* Description of the task
If a line includes the word "surface", it belongs in the count; state the total for the data below and add nothing.

___

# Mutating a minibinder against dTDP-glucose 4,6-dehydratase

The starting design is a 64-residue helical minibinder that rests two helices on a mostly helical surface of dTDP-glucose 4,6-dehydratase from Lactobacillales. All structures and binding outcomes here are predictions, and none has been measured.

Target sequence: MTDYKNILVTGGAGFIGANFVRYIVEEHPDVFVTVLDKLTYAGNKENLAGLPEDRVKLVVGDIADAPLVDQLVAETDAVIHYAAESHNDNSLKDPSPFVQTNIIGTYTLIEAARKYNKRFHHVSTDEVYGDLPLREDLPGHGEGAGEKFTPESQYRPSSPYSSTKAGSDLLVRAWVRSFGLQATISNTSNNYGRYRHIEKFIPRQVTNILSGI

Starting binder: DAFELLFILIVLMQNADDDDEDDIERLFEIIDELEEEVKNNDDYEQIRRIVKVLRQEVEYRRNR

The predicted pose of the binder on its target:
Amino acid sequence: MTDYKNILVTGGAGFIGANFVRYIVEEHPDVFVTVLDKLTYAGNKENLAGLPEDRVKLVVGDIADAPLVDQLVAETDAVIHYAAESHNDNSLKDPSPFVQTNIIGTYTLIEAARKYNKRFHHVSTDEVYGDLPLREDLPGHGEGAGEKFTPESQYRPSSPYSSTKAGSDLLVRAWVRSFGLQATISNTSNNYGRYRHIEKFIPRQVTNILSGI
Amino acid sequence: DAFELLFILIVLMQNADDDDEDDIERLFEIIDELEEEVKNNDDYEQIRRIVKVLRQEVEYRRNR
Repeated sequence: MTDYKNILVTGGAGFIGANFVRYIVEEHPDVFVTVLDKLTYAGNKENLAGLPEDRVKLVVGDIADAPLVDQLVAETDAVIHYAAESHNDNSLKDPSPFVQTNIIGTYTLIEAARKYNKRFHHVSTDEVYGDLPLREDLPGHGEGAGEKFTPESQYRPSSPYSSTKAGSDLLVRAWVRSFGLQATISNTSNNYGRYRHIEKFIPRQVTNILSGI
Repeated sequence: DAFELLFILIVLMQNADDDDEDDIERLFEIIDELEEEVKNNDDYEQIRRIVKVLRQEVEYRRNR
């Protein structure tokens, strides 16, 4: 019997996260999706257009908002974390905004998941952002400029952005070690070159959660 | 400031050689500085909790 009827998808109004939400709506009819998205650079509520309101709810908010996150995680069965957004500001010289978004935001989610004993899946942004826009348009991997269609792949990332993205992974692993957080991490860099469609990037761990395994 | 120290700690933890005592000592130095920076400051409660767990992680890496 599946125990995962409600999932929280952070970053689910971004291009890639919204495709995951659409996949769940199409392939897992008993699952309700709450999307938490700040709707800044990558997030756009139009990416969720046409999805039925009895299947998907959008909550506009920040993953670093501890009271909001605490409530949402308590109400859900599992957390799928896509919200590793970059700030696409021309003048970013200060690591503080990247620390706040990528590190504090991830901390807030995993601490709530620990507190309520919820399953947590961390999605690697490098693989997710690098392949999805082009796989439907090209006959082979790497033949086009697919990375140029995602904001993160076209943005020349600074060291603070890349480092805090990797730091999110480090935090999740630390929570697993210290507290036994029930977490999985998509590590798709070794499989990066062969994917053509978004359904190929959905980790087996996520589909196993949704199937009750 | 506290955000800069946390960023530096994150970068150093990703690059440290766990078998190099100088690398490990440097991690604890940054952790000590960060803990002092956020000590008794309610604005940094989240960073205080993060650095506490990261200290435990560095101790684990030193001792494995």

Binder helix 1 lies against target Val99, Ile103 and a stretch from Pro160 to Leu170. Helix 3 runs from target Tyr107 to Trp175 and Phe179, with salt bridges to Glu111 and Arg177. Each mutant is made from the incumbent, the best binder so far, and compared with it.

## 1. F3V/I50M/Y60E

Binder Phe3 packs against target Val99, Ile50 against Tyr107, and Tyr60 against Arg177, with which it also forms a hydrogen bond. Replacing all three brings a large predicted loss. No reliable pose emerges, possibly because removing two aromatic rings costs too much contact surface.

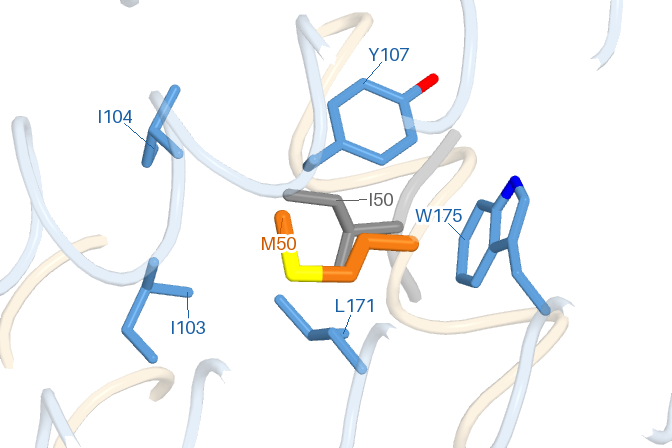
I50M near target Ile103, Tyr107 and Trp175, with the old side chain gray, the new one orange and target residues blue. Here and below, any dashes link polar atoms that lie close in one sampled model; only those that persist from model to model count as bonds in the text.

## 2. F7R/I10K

___

* Final answer
2